— How to complete this task —
Below is a set of records. Repeat all of them exactly.
^^^^^^^^^^^^^^^^
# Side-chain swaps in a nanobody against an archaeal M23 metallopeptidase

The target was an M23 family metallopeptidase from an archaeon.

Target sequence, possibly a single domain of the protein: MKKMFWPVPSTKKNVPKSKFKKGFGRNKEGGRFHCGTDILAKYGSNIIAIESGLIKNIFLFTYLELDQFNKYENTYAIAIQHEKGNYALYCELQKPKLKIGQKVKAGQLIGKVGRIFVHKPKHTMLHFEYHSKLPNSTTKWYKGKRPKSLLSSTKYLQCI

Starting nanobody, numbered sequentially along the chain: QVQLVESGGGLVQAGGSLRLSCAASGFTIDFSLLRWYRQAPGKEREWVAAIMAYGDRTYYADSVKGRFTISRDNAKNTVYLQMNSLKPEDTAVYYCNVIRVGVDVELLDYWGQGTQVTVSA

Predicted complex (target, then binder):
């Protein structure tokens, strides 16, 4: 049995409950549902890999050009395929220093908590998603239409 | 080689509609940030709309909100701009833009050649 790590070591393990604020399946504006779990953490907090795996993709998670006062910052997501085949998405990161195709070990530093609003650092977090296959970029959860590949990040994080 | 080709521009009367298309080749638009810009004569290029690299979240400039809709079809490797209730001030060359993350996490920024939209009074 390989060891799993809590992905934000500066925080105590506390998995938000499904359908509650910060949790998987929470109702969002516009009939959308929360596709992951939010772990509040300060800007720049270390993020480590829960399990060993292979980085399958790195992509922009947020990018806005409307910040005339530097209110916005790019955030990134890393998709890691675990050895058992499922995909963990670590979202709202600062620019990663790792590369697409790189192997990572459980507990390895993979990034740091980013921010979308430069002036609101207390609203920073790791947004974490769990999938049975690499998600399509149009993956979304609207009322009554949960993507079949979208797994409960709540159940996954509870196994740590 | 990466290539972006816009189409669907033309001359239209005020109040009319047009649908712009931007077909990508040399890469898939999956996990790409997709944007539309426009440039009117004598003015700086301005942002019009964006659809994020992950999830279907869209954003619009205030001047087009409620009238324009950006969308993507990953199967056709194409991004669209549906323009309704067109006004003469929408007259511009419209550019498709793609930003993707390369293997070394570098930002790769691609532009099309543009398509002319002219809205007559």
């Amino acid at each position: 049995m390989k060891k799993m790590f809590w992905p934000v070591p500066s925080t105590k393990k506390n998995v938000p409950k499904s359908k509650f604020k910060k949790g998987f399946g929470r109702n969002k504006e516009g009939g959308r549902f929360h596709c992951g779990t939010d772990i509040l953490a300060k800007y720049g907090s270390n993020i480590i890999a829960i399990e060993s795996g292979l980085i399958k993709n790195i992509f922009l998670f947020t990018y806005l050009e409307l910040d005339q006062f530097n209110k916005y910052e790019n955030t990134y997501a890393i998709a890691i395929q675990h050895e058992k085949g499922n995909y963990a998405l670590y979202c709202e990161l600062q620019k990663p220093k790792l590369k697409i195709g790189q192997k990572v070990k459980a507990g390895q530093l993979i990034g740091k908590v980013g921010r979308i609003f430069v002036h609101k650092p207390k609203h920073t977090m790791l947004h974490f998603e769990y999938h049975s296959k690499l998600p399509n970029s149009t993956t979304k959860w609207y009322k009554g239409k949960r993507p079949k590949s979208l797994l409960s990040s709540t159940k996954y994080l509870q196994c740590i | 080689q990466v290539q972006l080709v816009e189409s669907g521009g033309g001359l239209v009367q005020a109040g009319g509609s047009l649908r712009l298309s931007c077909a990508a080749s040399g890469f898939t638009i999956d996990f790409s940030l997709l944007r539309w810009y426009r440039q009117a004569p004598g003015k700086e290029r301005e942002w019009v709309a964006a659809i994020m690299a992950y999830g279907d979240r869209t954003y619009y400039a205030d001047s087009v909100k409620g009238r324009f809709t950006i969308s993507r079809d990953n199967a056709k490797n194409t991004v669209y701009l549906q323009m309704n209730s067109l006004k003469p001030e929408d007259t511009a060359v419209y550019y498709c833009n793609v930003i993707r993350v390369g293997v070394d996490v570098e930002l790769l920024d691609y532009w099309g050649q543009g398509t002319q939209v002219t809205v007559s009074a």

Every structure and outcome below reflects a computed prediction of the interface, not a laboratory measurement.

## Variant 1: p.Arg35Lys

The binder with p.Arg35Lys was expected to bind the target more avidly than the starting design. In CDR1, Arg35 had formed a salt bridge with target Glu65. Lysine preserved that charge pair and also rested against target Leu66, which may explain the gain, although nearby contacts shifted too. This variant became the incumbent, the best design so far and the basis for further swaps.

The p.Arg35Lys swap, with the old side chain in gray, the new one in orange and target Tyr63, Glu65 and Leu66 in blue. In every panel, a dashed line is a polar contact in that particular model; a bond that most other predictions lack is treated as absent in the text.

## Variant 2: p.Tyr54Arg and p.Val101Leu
^^^^^^^^^^^^^^^^
— Solution to this exercise —
# Side-chain swaps in a nanobody against an archaeal M23 metallopeptidase

The target was an M23 family metallopeptidase from an archaeon.

Target sequence, possibly a single domain of the protein: MKKMFWPVPSTKKNVPKSKFKKGFGRNKEGGRFHCGTDILAKYGSNIIAIESGLIKNIFLFTYLELDQFNKYENTYAIAIQHEKGNYALYCELQKPKLKIGQKVKAGQLIGKVGRIFVHKPKHTMLHFEYHSKLPNSTTKWYKGKRPKSLLSSTKYLQCI

Starting nanobody, numbered sequentially along the chain: QVQLVESGGGLVQAGGSLRLSCAASGFTIDFSLLRWYRQAPGKEREWVAAIMAYGDRTYYADSVKGRFTISRDNAKNTVYLQMNSLKPEDTAVYYCNVIRVGVDVELLDYWGQGTQVTVSA

Predicted complex (target, then binder):
């Protein structure tokens, strides 16, 4: 049995409950549902890999050009395929220093908590998603239409 | 080689509609940030709309909100701009833009050649 790590070591393990604020399946504006779990953490907090795996993709998670006062910052997501085949998405990161195709070990530093609003650092977090296959970029959860590949990040994080 | 080709521009009367298309080749638009810009004569290029690299979240400039809709079809490797209730001030060359993350996490920024939209009074 390989060891799993809590992905934000500066925080105590506390998995938000499904359908509650910060949790998987929470109702969002516009009939959308929360596709992951939010772990509040300060800007720049270390993020480590829960399990060993292979980085399958790195992509922009947020990018806005409307910040005339530097209110916005790019955030990134890393998709890691675990050895058992499922995909963990670590979202709202600062620019990663790792590369697409790189192997990572459980507990390895993979990034740091980013921010979308430069002036609101207390609203920073790791947004974490769990999938049975690499998600399509149009993956979304609207009322009554949960993507079949979208797994409960709540159940996954509870196994740590 | 990466290539972006816009189409669907033309001359239209005020109040009319047009649908712009931007077909990508040399890469898939999956996990790409997709944007539309426009440039009117004598003015700086301005942002019009964006659809994020992950999830279907869209954003619009205030001047087009409620009238324009950006969308993507990953199967056709194409991004669209549906323009309704067109006004003469929408007259511009419209550019498709793609930003993707390369293997070394570098930002790769691609532009099309543009398509002319002219809205007559």
């Amino acid at each position: 049995m390989k060891k799993m790590f809590w992905p934000v070591p500066s925080t105590k393990k506390n998995v938000p409950k499904s359908k509650f604020k910060k949790g998987f399946g929470r109702n969002k504006e516009g009939g959308r549902f929360h596709c992951g779990t939010d772990i509040l953490a300060k800007y720049g907090s270390n993020i480590i890999a829960i399990e060993s795996g292979l980085i399958k993709n790195i992509f922009l998670f947020t990018y806005l050009e409307l910040d005339q006062f530097n209110k916005y910052e790019n955030t990134y997501a890393i998709a890691i395929q675990h050895e058992k085949g499922n995909y963990a998405l670590y979202c709202e990161l600062q620019k990663p220093k790792l590369k697409i195709g790189q192997k990572v070990k459980a507990g390895q530093l993979i990034g740091k908590v980013g921010r979308i609003f430069v002036h609101k650092p207390k609203h920073t977090m790791l947004h974490f998603e769990y999938h049975s296959k690499l998600p399509n970029s149009t993956t979304k959860w609207y009322k009554g239409k949960r993507p079949k590949s979208l797994l409960s990040s709540t159940k996954y994080l509870q196994c740590i | 080689q990466v290539q972006l080709v816009e189409s669907g521009g033309g001359l239209v009367q005020a109040g009319g509609s047009l649908r712009l298309s931007c077909a990508a080749s040399g890469f898939t638009i999956d996990f790409s940030l997709l944007r539309w810009y426009r440039q009117a004569p004598g003015k700086e290029r301005e942002w019009v709309a964006a659809i994020m690299a992950y999830g279907d979240r869209t954003y619009y400039a205030d001047s087009v909100k409620g009238r324009f809709t950006i969308s993507r079809d990953n199967a056709k490797n194409t991004v669209y701009l549906q323009m309704n209730s067109l006004k003469p001030e929408d007259t511009a060359v419209y550019y498709c833009n793609v930003i993707r993350v390369g293997v070394d996490v570098e930002l790769l920024d691609y532009w099309g050649q543009g398509t002319q939209v002219t809205v007559s009074a």

Every structure and outcome below reflects a computed prediction of the interface, not a laboratory measurement.

## Variant 1: p.Arg35Lys

The binder with p.Arg35Lys was expected to bind the target more avidly than the starting design. In CDR1, Arg35 had formed a salt bridge with target Glu65. Lysine preserved that charge pair and also rested against target Leu66, which may explain the gain, although nearby contacts shifted too. This variant became the incumbent, the best design so far and the basis for further swaps.

The p.Arg35Lys swap, with the old side chain in gray, the new one in orange and target Tyr63, Glu65 and Leu66 in blue. In every panel, a dashed line is a polar contact in that particular model; a bond that most other predictions lack is treated as absent in the text.

## Variant 2: p.Tyr54Arg and p.Val101Leu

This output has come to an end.